----- INFORMATION -----

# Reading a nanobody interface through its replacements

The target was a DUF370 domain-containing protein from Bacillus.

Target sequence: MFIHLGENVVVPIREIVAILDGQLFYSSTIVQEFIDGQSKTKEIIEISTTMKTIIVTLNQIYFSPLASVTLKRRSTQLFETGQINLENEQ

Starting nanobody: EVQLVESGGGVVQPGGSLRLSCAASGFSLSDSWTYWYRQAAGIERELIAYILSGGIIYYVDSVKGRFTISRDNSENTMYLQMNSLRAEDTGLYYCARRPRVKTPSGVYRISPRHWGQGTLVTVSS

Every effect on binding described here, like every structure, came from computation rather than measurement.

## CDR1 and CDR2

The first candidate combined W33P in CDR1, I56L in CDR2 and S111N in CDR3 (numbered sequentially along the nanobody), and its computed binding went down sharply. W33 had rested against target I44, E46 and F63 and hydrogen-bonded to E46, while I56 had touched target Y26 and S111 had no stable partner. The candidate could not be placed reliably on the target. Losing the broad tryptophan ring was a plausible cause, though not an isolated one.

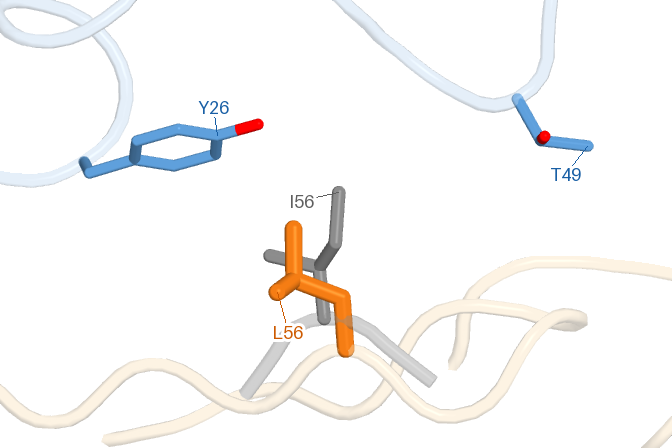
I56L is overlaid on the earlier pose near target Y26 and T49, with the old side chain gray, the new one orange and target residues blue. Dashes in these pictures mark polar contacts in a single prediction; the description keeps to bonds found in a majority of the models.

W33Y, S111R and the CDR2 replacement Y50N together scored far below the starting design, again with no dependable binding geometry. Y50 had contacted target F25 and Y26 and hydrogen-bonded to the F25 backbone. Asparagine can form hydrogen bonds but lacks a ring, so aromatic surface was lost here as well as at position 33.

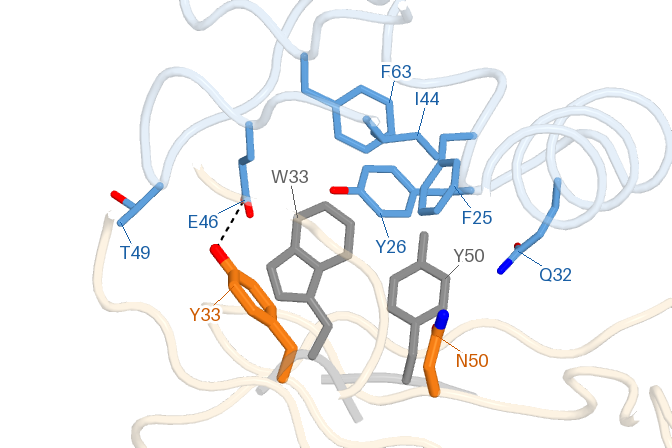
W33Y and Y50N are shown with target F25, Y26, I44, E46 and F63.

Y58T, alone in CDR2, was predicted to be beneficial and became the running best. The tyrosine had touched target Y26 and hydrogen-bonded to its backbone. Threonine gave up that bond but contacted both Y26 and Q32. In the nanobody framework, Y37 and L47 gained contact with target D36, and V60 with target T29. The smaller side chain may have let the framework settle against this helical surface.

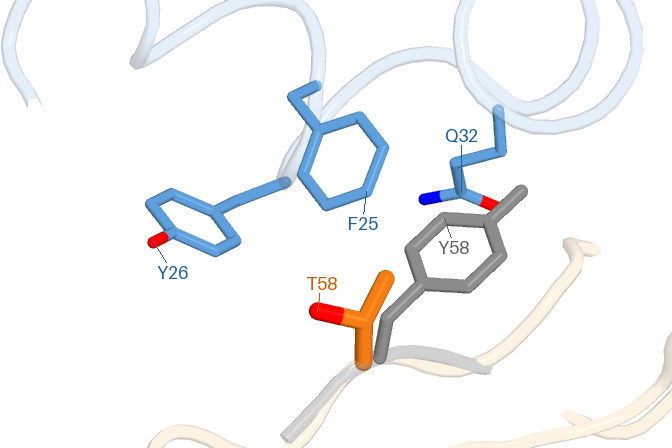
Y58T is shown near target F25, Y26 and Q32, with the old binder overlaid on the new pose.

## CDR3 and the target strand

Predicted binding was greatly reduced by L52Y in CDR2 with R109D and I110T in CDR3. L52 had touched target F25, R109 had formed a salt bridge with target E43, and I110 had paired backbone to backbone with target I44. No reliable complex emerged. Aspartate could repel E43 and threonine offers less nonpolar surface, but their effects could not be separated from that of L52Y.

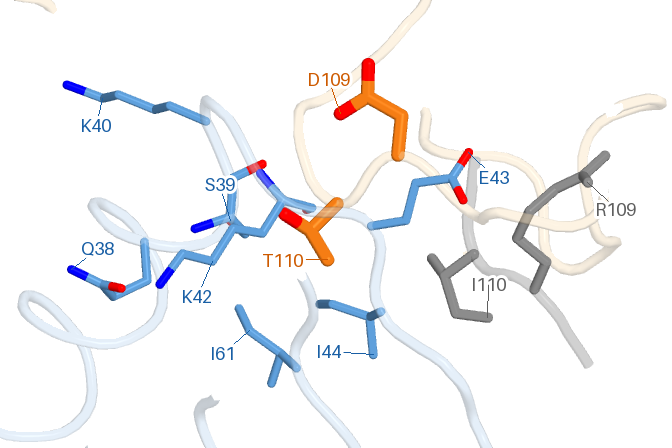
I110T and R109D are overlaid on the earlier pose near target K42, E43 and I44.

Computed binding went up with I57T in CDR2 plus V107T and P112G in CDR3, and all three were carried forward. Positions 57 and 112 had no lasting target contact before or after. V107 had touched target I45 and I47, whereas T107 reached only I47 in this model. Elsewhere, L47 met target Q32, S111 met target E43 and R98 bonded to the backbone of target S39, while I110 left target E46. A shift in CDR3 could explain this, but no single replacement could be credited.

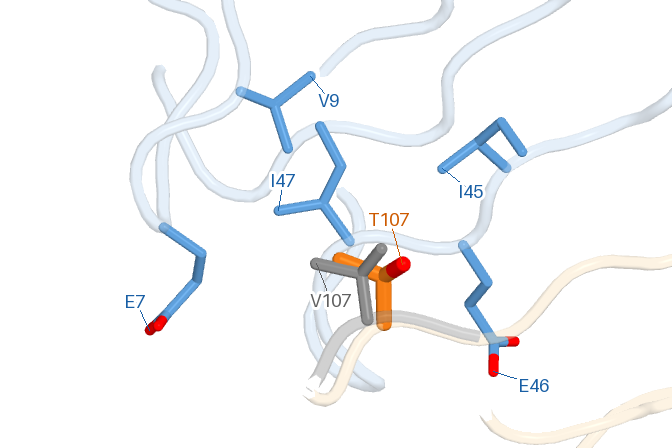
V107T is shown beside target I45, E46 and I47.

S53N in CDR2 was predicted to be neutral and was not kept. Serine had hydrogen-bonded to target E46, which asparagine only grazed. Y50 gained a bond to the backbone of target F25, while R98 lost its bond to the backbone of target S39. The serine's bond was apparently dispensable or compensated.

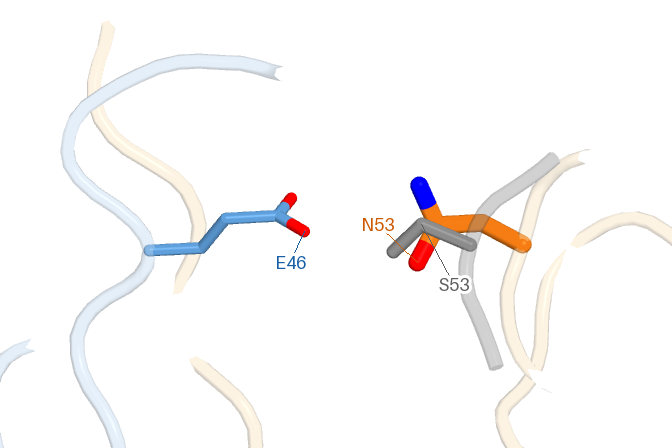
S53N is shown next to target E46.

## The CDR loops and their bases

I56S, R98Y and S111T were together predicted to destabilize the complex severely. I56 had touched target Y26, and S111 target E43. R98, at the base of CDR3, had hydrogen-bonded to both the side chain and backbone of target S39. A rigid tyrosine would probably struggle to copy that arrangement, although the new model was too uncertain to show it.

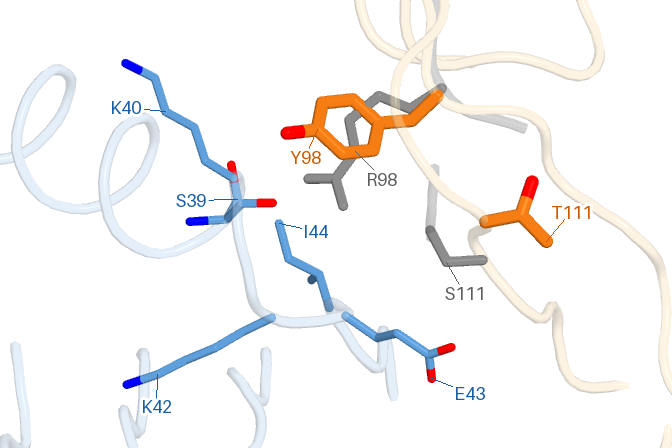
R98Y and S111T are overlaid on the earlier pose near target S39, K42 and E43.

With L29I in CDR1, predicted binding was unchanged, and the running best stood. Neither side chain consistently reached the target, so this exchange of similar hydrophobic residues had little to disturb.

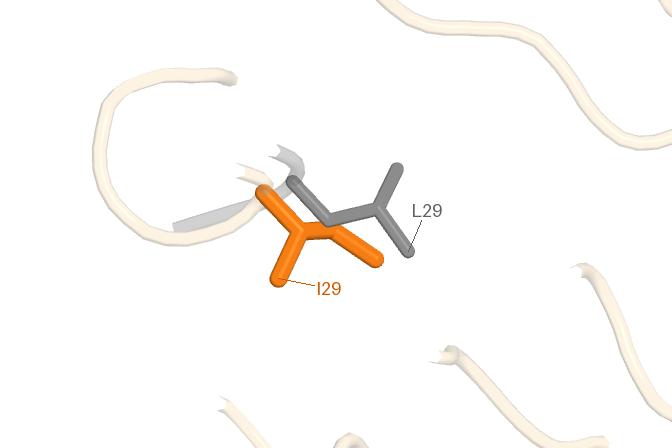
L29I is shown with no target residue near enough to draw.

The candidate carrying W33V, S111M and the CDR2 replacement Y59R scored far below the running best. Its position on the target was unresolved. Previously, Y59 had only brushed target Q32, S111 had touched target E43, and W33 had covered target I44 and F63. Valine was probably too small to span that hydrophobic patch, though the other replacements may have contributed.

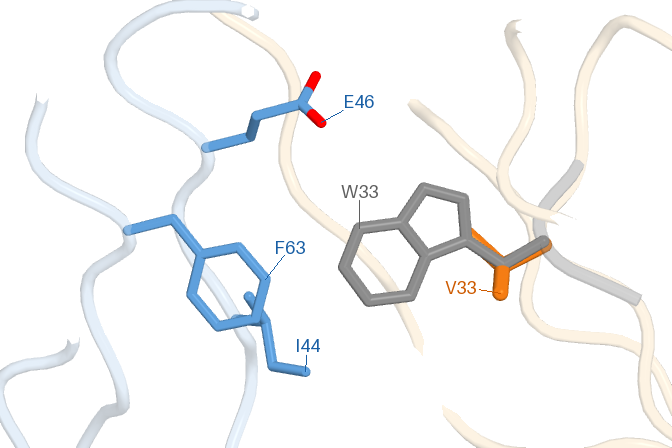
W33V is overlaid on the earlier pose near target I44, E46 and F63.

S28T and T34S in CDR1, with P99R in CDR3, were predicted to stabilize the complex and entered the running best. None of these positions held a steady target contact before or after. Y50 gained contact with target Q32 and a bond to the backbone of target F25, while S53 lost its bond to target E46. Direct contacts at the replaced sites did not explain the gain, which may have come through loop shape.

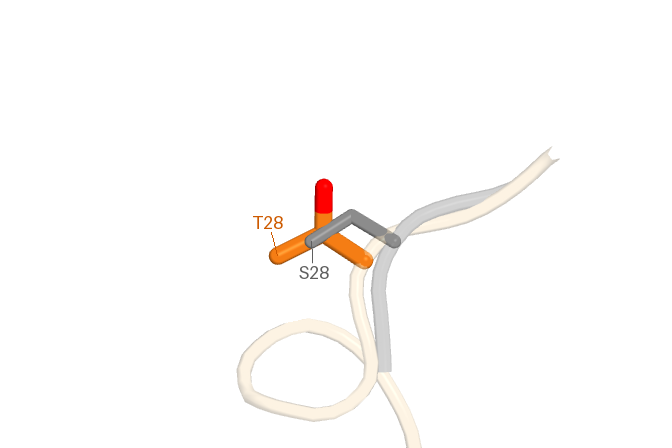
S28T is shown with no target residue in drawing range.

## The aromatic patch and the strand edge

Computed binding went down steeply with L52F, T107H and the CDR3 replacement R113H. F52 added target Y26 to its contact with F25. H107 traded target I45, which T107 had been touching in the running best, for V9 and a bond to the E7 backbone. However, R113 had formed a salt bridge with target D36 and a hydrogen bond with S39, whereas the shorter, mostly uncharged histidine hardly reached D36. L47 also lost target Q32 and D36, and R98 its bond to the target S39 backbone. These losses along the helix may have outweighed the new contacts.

-----

PROBLEM DETAILS = Restate the whole of the material word for word without the pictures.

EXPECTED ANSWER =
# Reading a nanobody interface through its replacements

The target was a DUF370 domain-containing protein from Bacillus.

Target sequence: MFIHLGENVVVPIREIVAILDGQLFYSSTIVQEFIDGQSKTKEIIEISTTMKTIIVTLNQIYFSPLASVTLKRRSTQLFETGQINLENEQ

Starting nanobody: EVQLVESGGGVVQPGGSLRLSCAASGFSLSDSWTYWYRQAAGIERELIAYILSGGIIYYVDSVKGRFTISRDNSENTMYLQMNSLRAEDTGLYYCARRPRVKTPSGVYRISPRHWGQGTLVTVSS

Every effect on binding described here, like every structure, came from computation rather than measurement.

## CDR1 and CDR2

The first candidate combined W33P in CDR1, I56L in CDR2 and S111N in CDR3 (numbered sequentially along the nanobody), and its computed binding went down sharply. W33 had rested against target I44, E46 and F63 and hydrogen-bonded to E46, while I56 had touched target Y26 and S111 had no stable partner. The candidate could not be placed reliably on the target. Losing the broad tryptophan ring was a plausible cause, though not an isolated one.

I56L is overlaid on the earlier pose near target Y26 and T49, with the old side chain gray, the new one orange and target residues blue. Dashes in these pictures mark polar contacts in a single prediction; the description keeps to bonds found in a majority of the models.

W33Y, S111R and the CDR2 replacement Y50N together scored far below the starting design, again with no dependable binding geometry. Y50 had contacted target F25 and Y26 and hydrogen-bonded to the F25 backbone. Asparagine can form hydrogen bonds but lacks a ring, so aromatic surface was lost here as well as at position 33.

W33Y and Y50N are shown with target F25, Y26, I44, E46 and F63.

Y58T, alone in CDR2, was predicted to be beneficial and became the running best. The tyrosine had touched target Y26 and hydrogen-bonded to its backbone. Threonine gave up that bond but contacted both Y26 and Q32. In the nanobody framework, Y37 and L47 gained contact with target D36, and V60 with target T29. The smaller side chain may have let the framework settle against this helical surface.

Y58T is shown near target F25, Y26 and Q32, with the old binder overlaid on the new pose.

## CDR3 and the target strand

Predicted binding was greatly reduced by L52Y in CDR2 with R109D and I110T in CDR3. L52 had touched target F25, R109 had formed a salt bridge with target E43, and I110 had paired backbone to backbone with target I44. No reliable complex emerged. Aspartate could repel E43 and threonine offers less nonpolar surface, but their effects could not be separated from that of L52Y.

I110T and R109D are overlaid on the earlier pose near target K42, E43 and I44.

Computed binding went up with I57T in CDR2 plus V107T and P112G in CDR3, and all three were carried forward. Positions 57 and 112 had no lasting target contact before or after. V107 had touched target I45 and I47, whereas T107 reached only I47 in this model. Elsewhere, L47 met target Q32, S111 met target E43 and R98 bonded to the backbone of target S39, while I110 left target E46. A shift in CDR3 could explain this, but no single replacement could be credited.

V107T is shown beside target I45, E46 and I47.

S53N in CDR2 was predicted to be neutral and was not kept. Serine had hydrogen-bonded to target E46, which asparagine only grazed. Y50 gained a bond to the backbone of target F25, while R98 lost its bond to the backbone of target S39. The serine's bond was apparently dispensable or compensated.

S53N is shown next to target E46.

## The CDR loops and their bases

I56S, R98Y and S111T were together predicted to destabilize the complex severely. I56 had touched target Y26, and S111 target E43. R98, at the base of CDR3, had hydrogen-bonded to both the side chain and backbone of target S39. A rigid tyrosine would probably struggle to copy that arrangement, although the new model was too uncertain to show it.

R98Y and S111T are overlaid on the earlier pose near target S39, K42 and E43.

With L29I in CDR1, predicted binding was unchanged, and the running best stood. Neither side chain consistently reached the target, so this exchange of similar hydrophobic residues had little to disturb.

L29I is shown with no target residue near enough to draw.

The candidate carrying W33V, S111M and the CDR2 replacement Y59R scored far below the running best. Its position on the target was unresolved. Previously, Y59 had only brushed target Q32, S111 had touched target E43, and W33 had covered target I44 and F63. Valine was probably too small to span that hydrophobic patch, though the other replacements may have contributed.

W33V is overlaid on the earlier pose near target I44, E46 and F63.

S28T and T34S in CDR1, with P99R in CDR3, were predicted to stabilize the complex and entered the running best. None of these positions held a steady target contact before or after. Y50 gained contact with target Q32 and a bond to the backbone of target F25, while S53 lost its bond to target E46. Direct contacts at the replaced sites did not explain the gain, which may have come through loop shape.

S28T is shown with no target residue in drawing range.

## The aromatic patch and the strand edge

Computed binding went down steeply with L52F, T107H and the CDR3 replacement R113H. F52 added target Y26 to its contact with F25. H107 traded target I45, which T107 had been touching in the running best, for V9 and a bond to the E7 backbone. However, R113 had formed a salt bridge with target D36 and a hydrogen bond with S39, whereas the shorter, mostly uncharged histidine hardly reached D36. L47 also lost target Q32 and D36, and R98 its bond to the target S39 backbone. These losses along the helix may have outweighed the new contacts.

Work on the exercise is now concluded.